REQUIRED WORK ::
Among the entries below, find all lines that include "Planctomycetia" and copy them.

Saved data entries:
■ ■ ■ ■ ■ ■ ■
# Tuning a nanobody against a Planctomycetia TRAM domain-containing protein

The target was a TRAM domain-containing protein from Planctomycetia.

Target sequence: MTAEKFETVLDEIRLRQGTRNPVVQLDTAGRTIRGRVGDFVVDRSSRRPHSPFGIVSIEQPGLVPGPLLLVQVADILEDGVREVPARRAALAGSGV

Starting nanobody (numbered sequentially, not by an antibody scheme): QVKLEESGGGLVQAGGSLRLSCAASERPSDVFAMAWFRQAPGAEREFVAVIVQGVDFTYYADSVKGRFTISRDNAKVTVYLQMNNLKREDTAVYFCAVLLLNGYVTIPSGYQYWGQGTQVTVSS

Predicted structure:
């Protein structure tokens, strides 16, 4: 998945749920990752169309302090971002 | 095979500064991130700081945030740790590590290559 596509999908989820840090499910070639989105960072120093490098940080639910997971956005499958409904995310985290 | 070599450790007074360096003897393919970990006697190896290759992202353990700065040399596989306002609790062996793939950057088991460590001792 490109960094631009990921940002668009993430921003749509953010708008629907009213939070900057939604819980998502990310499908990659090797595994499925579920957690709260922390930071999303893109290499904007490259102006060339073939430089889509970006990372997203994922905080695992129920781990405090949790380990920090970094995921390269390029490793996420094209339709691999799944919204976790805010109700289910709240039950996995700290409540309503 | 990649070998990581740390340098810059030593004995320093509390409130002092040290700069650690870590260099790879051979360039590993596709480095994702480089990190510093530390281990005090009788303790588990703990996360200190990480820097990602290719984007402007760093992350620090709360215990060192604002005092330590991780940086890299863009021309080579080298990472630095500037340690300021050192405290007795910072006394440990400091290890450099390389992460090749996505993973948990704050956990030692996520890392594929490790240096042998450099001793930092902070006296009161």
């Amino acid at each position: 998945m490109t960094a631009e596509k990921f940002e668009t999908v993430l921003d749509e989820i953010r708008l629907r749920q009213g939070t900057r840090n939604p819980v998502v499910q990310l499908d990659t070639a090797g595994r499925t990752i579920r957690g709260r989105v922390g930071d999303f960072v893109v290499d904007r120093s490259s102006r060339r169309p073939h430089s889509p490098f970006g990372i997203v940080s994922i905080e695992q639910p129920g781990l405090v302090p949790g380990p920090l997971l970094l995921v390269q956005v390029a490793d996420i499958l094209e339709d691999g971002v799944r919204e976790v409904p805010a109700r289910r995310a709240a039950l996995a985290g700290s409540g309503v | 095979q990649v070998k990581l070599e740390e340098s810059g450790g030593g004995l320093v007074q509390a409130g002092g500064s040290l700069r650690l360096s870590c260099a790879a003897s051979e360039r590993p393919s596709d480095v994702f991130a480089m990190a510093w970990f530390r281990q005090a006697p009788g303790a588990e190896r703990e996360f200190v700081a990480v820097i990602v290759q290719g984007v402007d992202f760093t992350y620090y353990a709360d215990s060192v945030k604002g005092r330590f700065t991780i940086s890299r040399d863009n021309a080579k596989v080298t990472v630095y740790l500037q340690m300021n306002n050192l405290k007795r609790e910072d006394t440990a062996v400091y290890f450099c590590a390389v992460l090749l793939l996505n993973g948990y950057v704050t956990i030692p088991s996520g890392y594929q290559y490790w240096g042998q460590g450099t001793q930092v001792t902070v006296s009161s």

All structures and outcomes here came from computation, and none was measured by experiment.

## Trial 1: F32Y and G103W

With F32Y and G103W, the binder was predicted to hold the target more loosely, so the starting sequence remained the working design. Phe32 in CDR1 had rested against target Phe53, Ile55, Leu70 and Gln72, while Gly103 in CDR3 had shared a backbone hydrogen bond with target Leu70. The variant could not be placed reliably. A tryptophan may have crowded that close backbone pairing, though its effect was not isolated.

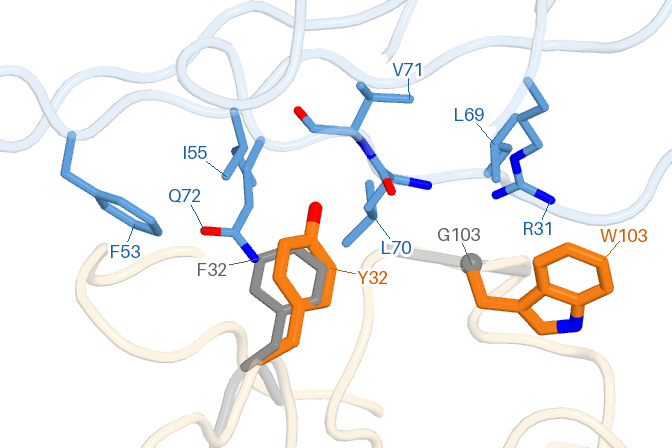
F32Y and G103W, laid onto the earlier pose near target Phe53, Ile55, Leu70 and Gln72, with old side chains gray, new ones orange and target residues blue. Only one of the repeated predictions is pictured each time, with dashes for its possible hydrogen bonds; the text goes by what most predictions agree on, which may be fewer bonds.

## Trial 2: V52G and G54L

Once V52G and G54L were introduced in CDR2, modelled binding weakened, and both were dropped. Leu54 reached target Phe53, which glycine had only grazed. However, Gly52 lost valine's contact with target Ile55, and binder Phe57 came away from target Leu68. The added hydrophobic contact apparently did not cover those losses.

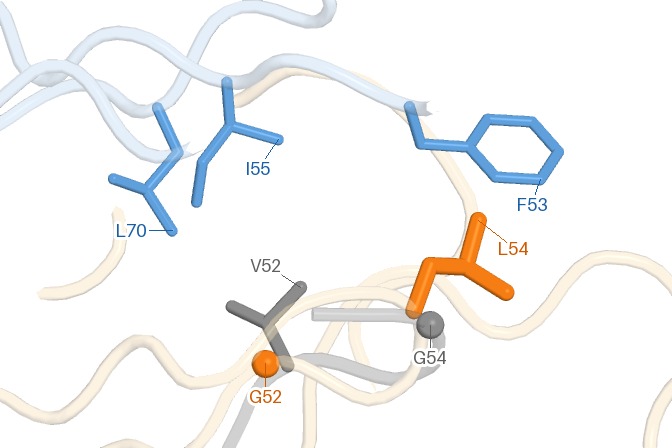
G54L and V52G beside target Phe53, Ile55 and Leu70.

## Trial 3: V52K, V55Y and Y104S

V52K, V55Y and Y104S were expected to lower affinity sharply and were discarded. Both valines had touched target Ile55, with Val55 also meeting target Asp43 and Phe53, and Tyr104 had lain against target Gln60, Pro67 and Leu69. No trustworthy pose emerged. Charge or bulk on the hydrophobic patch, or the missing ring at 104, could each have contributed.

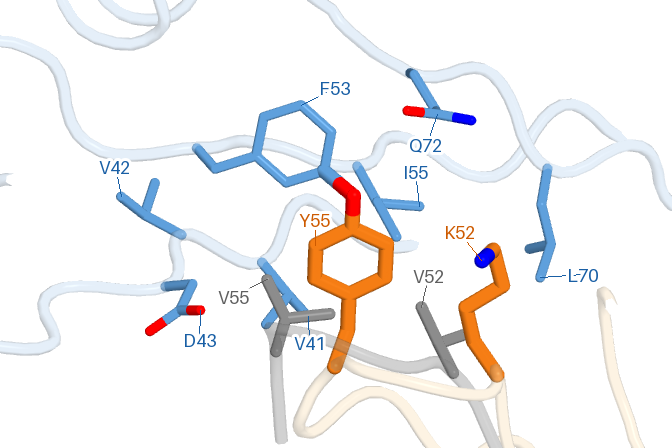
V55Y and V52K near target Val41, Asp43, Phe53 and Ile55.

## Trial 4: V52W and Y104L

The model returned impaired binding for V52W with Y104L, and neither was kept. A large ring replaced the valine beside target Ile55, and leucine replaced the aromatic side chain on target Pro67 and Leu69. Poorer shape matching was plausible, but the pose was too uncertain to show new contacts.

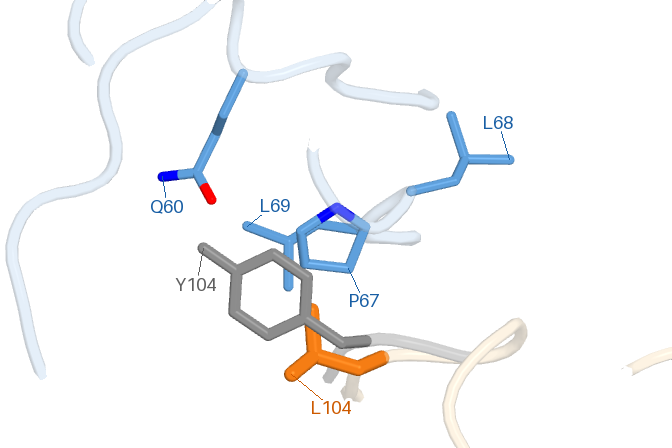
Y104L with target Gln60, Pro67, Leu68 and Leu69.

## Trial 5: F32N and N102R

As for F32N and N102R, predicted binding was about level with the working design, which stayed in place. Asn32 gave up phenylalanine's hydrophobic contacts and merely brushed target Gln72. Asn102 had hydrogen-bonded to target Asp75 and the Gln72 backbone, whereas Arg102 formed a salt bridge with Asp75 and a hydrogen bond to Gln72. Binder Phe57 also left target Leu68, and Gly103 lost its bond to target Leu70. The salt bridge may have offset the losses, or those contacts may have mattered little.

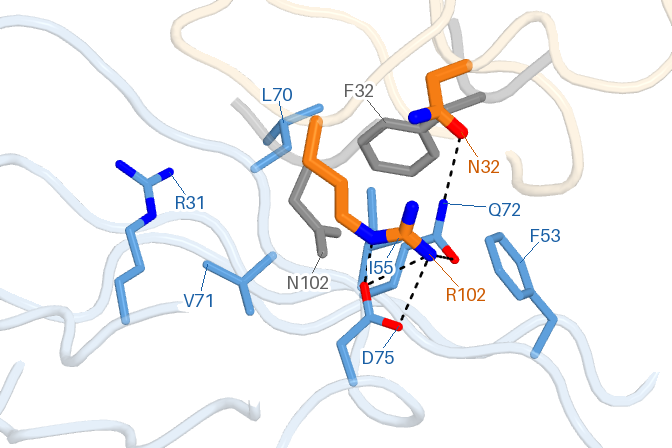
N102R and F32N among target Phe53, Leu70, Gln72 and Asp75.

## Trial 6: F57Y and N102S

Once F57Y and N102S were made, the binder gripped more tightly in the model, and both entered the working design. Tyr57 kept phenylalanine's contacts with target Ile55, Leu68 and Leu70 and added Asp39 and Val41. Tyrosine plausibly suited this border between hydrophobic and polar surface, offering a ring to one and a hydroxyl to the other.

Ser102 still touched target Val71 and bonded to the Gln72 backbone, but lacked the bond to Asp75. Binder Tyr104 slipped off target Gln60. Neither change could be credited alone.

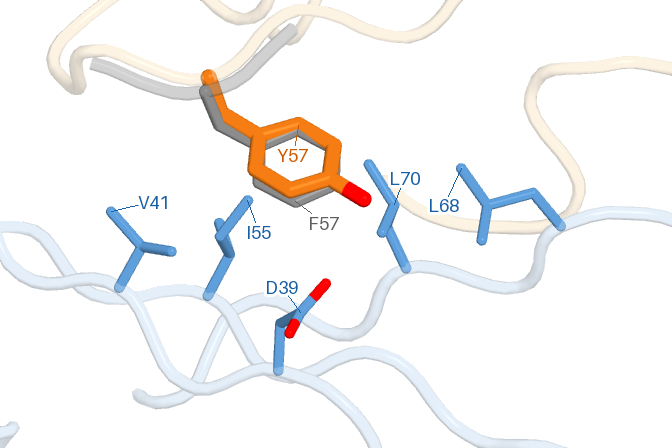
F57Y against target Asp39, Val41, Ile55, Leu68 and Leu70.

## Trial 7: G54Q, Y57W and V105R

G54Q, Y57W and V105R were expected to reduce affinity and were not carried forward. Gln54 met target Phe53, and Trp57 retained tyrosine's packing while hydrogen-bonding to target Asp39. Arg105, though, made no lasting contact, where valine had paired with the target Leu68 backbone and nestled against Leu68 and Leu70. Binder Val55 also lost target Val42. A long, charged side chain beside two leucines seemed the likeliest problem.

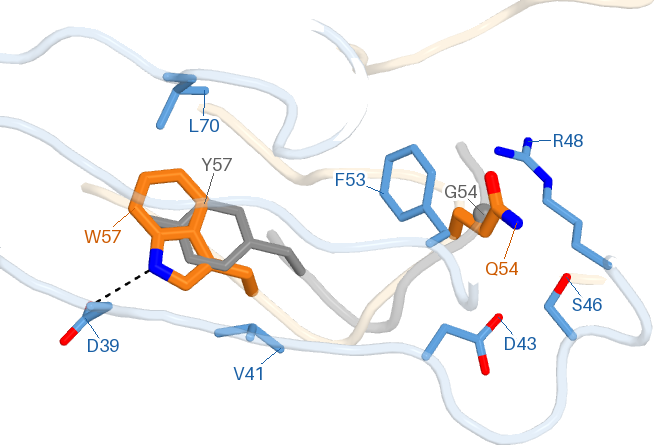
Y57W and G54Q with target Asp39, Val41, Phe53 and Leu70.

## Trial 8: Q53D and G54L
■ ■ ■ ■ ■ ■ ■
ANSWER BELOW ::
# Tuning a nanobody against a Planctomycetia TRAM domain-containing protein
The target was a TRAM domain-containing protein from Planctomycetia.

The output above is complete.